* TO DO *
Return the data below unchanged, without images.

* Records drawn from a dataset *
--

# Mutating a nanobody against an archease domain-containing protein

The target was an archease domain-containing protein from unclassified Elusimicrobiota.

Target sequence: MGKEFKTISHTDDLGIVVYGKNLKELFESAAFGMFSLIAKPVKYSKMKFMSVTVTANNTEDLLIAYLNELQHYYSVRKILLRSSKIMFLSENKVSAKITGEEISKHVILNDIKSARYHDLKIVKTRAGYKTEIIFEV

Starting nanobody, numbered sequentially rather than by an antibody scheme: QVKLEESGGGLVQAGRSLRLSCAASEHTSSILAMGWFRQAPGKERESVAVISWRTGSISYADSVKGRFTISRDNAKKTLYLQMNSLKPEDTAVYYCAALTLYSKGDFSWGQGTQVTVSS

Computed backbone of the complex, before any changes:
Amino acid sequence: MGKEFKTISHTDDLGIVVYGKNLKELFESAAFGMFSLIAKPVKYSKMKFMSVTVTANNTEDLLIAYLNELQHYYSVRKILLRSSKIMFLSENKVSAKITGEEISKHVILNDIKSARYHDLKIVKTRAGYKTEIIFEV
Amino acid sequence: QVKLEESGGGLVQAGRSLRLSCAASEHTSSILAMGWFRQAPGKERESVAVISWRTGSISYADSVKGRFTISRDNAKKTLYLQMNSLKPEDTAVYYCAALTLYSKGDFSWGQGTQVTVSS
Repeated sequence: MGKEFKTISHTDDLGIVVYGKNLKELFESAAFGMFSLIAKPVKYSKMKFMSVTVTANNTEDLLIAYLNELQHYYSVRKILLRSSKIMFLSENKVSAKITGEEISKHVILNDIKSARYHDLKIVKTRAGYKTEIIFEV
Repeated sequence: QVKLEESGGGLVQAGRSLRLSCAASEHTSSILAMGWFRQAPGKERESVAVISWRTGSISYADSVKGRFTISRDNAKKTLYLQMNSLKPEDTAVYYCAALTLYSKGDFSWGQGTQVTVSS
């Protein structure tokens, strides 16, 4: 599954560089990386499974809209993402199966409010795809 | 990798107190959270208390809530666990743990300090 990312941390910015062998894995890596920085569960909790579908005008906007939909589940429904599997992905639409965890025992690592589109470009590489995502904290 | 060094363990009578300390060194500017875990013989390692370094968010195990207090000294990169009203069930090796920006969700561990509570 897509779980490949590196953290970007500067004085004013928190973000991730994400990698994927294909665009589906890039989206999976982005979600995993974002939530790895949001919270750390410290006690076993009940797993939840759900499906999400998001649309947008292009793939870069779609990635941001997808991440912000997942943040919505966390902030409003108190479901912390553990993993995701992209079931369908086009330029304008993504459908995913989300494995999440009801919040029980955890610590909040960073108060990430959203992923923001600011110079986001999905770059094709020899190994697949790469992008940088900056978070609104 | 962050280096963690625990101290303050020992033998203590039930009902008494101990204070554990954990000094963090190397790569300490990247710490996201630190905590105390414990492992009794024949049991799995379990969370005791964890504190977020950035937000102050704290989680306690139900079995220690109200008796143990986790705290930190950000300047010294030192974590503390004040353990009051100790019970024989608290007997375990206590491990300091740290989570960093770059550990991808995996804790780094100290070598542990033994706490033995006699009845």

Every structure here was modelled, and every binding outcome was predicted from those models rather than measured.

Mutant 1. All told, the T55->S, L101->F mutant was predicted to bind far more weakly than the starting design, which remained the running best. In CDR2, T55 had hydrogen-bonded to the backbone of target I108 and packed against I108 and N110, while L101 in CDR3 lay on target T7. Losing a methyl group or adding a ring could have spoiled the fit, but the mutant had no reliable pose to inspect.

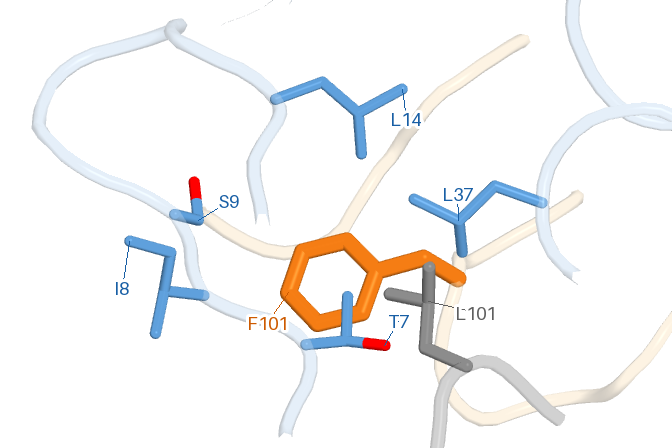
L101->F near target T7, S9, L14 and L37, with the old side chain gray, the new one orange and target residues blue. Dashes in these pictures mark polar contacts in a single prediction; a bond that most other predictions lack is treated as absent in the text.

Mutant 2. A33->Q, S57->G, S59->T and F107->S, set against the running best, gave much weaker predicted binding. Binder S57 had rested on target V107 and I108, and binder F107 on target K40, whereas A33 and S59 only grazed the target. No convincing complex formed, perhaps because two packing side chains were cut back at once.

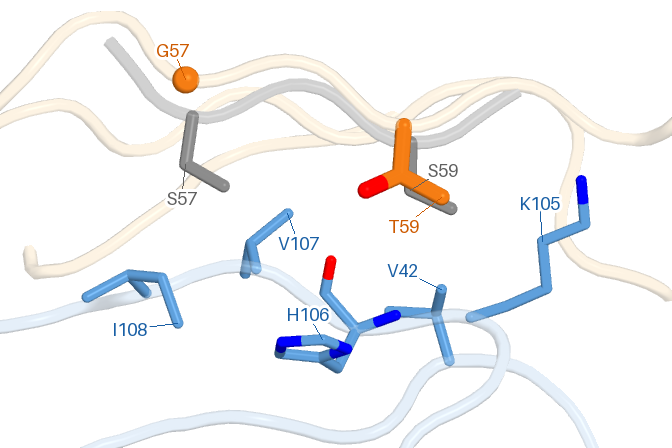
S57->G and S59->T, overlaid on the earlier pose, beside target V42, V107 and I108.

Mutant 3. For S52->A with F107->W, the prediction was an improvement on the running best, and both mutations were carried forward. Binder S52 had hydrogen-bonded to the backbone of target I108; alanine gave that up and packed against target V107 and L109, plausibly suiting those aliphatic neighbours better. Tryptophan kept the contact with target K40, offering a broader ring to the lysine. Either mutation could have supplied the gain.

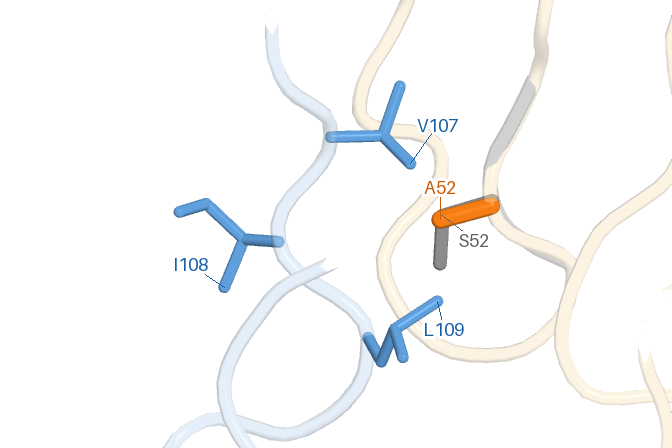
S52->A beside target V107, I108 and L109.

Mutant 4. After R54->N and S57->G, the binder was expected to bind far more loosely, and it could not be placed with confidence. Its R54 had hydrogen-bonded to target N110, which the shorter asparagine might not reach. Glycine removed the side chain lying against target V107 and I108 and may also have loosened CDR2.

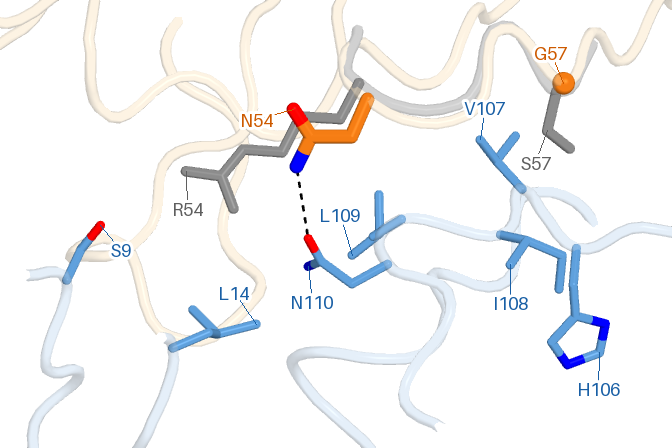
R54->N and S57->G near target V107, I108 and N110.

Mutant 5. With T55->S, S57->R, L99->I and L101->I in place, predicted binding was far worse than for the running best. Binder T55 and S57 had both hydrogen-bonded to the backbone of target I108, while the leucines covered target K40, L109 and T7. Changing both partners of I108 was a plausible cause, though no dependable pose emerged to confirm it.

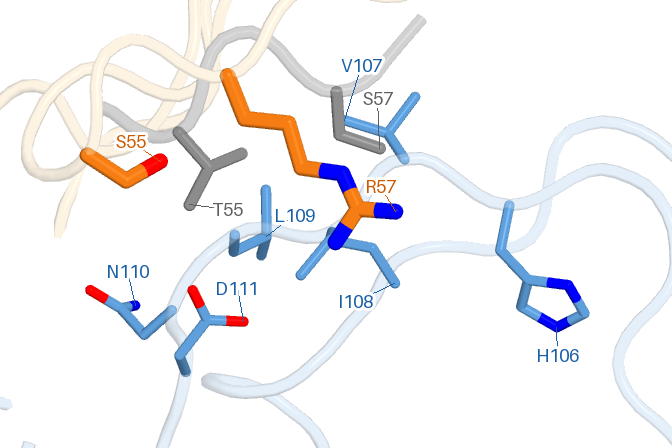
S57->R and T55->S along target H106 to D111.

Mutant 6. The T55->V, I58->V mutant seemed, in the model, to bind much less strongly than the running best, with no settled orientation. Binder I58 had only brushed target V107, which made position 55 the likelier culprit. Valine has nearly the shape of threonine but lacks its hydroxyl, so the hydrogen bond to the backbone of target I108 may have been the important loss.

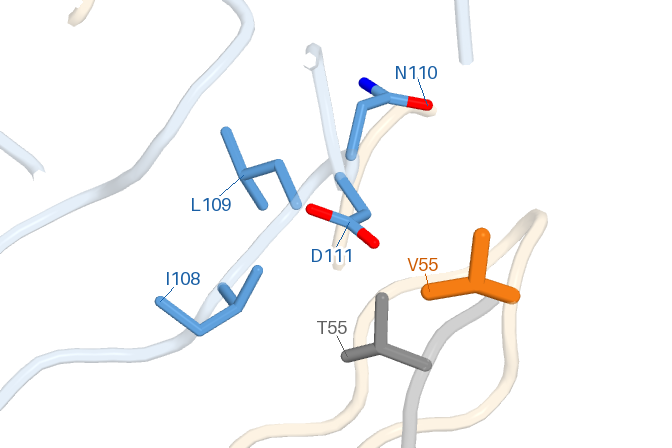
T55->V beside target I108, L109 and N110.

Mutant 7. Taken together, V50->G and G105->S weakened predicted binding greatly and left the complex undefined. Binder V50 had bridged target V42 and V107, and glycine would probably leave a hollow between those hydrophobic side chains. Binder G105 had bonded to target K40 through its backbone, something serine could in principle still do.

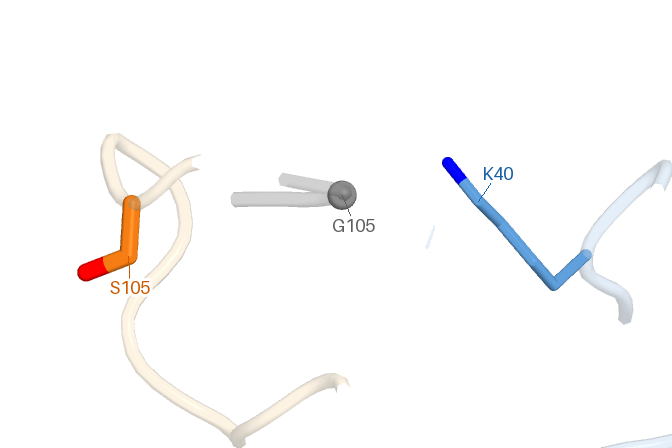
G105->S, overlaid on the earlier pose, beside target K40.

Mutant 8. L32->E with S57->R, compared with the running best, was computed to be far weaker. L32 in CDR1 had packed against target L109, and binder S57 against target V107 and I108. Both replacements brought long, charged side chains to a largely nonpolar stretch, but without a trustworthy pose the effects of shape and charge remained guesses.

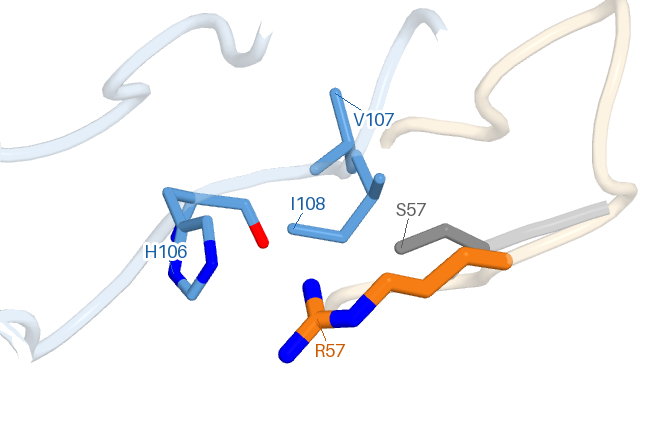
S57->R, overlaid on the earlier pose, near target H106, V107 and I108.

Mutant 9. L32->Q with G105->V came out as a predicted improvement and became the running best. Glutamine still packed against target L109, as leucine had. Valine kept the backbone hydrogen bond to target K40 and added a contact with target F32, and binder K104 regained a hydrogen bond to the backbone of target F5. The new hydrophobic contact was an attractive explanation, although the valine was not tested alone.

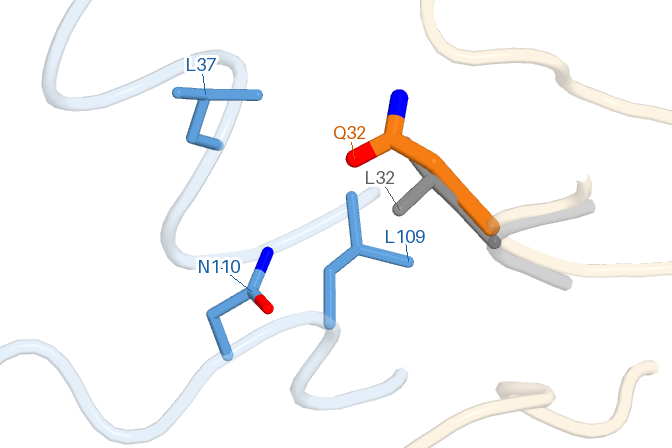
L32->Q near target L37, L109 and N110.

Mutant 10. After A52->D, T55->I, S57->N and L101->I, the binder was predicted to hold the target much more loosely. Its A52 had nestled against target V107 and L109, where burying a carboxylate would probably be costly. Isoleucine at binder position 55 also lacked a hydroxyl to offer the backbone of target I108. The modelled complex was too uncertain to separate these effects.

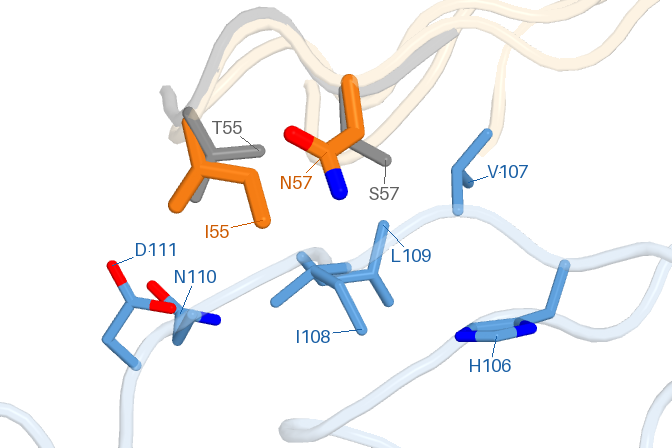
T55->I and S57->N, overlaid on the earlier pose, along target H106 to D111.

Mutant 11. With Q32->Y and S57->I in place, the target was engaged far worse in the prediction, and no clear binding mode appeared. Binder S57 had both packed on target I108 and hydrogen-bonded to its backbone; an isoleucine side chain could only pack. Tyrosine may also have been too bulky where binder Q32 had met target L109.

--

* EXERCISE SOLUTION *
# Mutating a nanobody against an archease domain-containing protein

The target was an archease domain-containing protein from unclassified Elusimicrobiota.

Target sequence: MGKEFKTISHTDDLGIVVYGKNLKELFESAAFGMFSLIAKPVKYSKMKFMSVTVTANNTEDLLIAYLNELQHYYSVRKILLRSSKIMFLSENKVSAKITGEEISKHVILNDIKSARYHDLKIVKTRAGYKTEIIFEV

Starting nanobody, numbered sequentially rather than by an antibody scheme: QVKLEESGGGLVQAGRSLRLSCAASEHTSSILAMGWFRQAPGKERESVAVISWRTGSISYADSVKGRFTISRDNAKKTLYLQMNSLKPEDTAVYYCAALTLYSKGDFSWGQGTQVTVSS

Computed backbone of the complex, before any changes:
Amino acid sequence: MGKEFKTISHTDDLGIVVYGKNLKELFESAAFGMFSLIAKPVKYSKMKFMSVTVTANNTEDLLIAYLNELQHYYSVRKILLRSSKIMFLSENKVSAKITGEEISKHVILNDIKSARYHDLKIVKTRAGYKTEIIFEV
Amino acid sequence: QVKLEESGGGLVQAGRSLRLSCAASEHTSSILAMGWFRQAPGKERESVAVISWRTGSISYADSVKGRFTISRDNAKKTLYLQMNSLKPEDTAVYYCAALTLYSKGDFSWGQGTQVTVSS
Repeated sequence: MGKEFKTISHTDDLGIVVYGKNLKELFESAAFGMFSLIAKPVKYSKMKFMSVTVTANNTEDLLIAYLNELQHYYSVRKILLRSSKIMFLSENKVSAKITGEEISKHVILNDIKSARYHDLKIVKTRAGYKTEIIFEV
Repeated sequence: QVKLEESGGGLVQAGRSLRLSCAASEHTSSILAMGWFRQAPGKERESVAVISWRTGSISYADSVKGRFTISRDNAKKTLYLQMNSLKPEDTAVYYCAALTLYSKGDFSWGQGTQVTVSS
């Protein structure tokens, strides 16, 4: 599954560089990386499974809209993402199966409010795809 | 990798107190959270208390809530666990743990300090 990312941390910015062998894995890596920085569960909790579908005008906007939909589940429904599997992905639409965890025992690592589109470009590489995502904290 | 060094363990009578300390060194500017875990013989390692370094968010195990207090000294990169009203069930090796920006969700561990509570 897509779980490949590196953290970007500067004085004013928190973000991730994400990698994927294909665009589906890039989206999976982005979600995993974002939530790895949001919270750390410290006690076993009940797993939840759900499906999400998001649309947008292009793939870069779609990635941001997808991440912000997942943040919505966390902030409003108190479901912390553990993993995701992209079931369908086009330029304008993504459908995913989300494995999440009801919040029980955890610590909040960073108060990430959203992923923001600011110079986001999905770059094709020899190994697949790469992008940088900056978070609104 | 962050280096963690625990101290303050020992033998203590039930009902008494101990204070554990954990000094963090190397790569300490990247710490996201630190905590105390414990492992009794024949049991799995379990969370005791964890504190977020950035937000102050704290989680306690139900079995220690109200008796143990986790705290930190950000300047010294030192974590503390004040353990009051100790019970024989608290007997375990206590491990300091740290989570960093770059550990991808995996804790780094100290070598542990033994706490033995006699009845």

Every structure here was modelled, and every binding outcome was predicted from those models rather than measured.

Mutant 1. All told, the T55->S, L101->F mutant was predicted to bind far more weakly than the starting design, which remained the running best. In CDR2, T55 had hydrogen-bonded to the backbone of target I108 and packed against I108 and N110, while L101 in CDR3 lay on target T7. Losing a methyl group or adding a ring could have spoiled the fit, but the mutant had no reliable pose to inspect.

L101->F near target T7, S9, L14 and L37, with the old side chain gray, the new one orange and target residues blue. Dashes in these pictures mark polar contacts in a single prediction; a bond that most other predictions lack is treated as absent in the text.

Mutant 2. A33->Q, S57->G, S59->T and F107->S, set against the running best, gave much weaker predicted binding. Binder S57 had rested on target V107 and I108, and binder F107 on target K40, whereas A33 and S59 only grazed the target. No convincing complex formed, perhaps because two packing side chains were cut back at once.

S57->G and S59->T, overlaid on the earlier pose, beside target V42, V107 and I108.

Mutant 3. For S52->A with F107->W, the prediction was an improvement on the running best, and both mutations were carried forward. Binder S52 had hydrogen-bonded to the backbone of target I108; alanine gave that up and packed against target V107 and L109, plausibly suiting those aliphatic neighbours better. Tryptophan kept the contact with target K40, offering a broader ring to the lysine. Either mutation could have supplied the gain.

S52->A beside target V107, I108 and L109.

Mutant 4. After R54->N and S57->G, the binder was expected to bind far more loosely, and it could not be placed with confidence. Its R54 had hydrogen-bonded to target N110, which the shorter asparagine might not reach. Glycine removed the side chain lying against target V107 and I108 and may also have loosened CDR2.

R54->N and S57->G near target V107, I108 and N110.

Mutant 5. With T55->S, S57->R, L99->I and L101->I in place, predicted binding was far worse than for the running best. Binder T55 and S57 had both hydrogen-bonded to the backbone of target I108, while the leucines covered target K40, L109 and T7. Changing both partners of I108 was a plausible cause, though no dependable pose emerged to confirm it.

S57->R and T55->S along target H106 to D111.

Mutant 6. The T55->V, I58->V mutant seemed, in the model, to bind much less strongly than the running best, with no settled orientation. Binder I58 had only brushed target V107, which made position 55 the likelier culprit. Valine has nearly the shape of threonine but lacks its hydroxyl, so the hydrogen bond to the backbone of target I108 may have been the important loss.

T55->V beside target I108, L109 and N110.

Mutant 7. Taken together, V50->G and G105->S weakened predicted binding greatly and left the complex undefined. Binder V50 had bridged target V42 and V107, and glycine would probably leave a hollow between those hydrophobic side chains. Binder G105 had bonded to target K40 through its backbone, something serine could in principle still do.

G105->S, overlaid on the earlier pose, beside target K40.

Mutant 8. L32->E with S57->R, compared with the running best, was computed to be far weaker. L32 in CDR1 had packed against target L109, and binder S57 against target V107 and I108. Both replacements brought long, charged side chains to a largely nonpolar stretch, but without a trustworthy pose the effects of shape and charge remained guesses.

S57->R, overlaid on the earlier pose, near target H106, V107 and I108.

Mutant 9. L32->Q with G105->V came out as a predicted improvement and became the running best. Glutamine still packed against target L109, as leucine had. Valine kept the backbone hydrogen bond to target K40 and added a contact with target F32, and binder K104 regained a hydrogen bond to the backbone of target F5. The new hydrophobic contact was an attractive explanation, although the valine was not tested alone.

L32->Q near target L37, L109 and N110.

Mutant 10. After A52->D, T55->I, S57->N and L101->I, the binder was predicted to hold the target much more loosely. Its A52 had nestled against target V107 and L109, where burying a carboxylate would probably be costly. Isoleucine at binder position 55 also lacked a hydroxyl to offer the backbone of target I108. The modelled complex was too uncertain to separate these effects.

T55->I and S57->N, overlaid on the earlier pose, along target H106 to D111.

Mutant 11. With Q32->Y and S57->I in place, the target was engaged far worse in the prediction, and no clear binding mode appeared. Binder S57 had both packed on target I108 and hydrogen-bonded to its backbone; an isoleucine side chain could only pack. Tyrosine may also have been too bulky where binder Q32 had met target L109.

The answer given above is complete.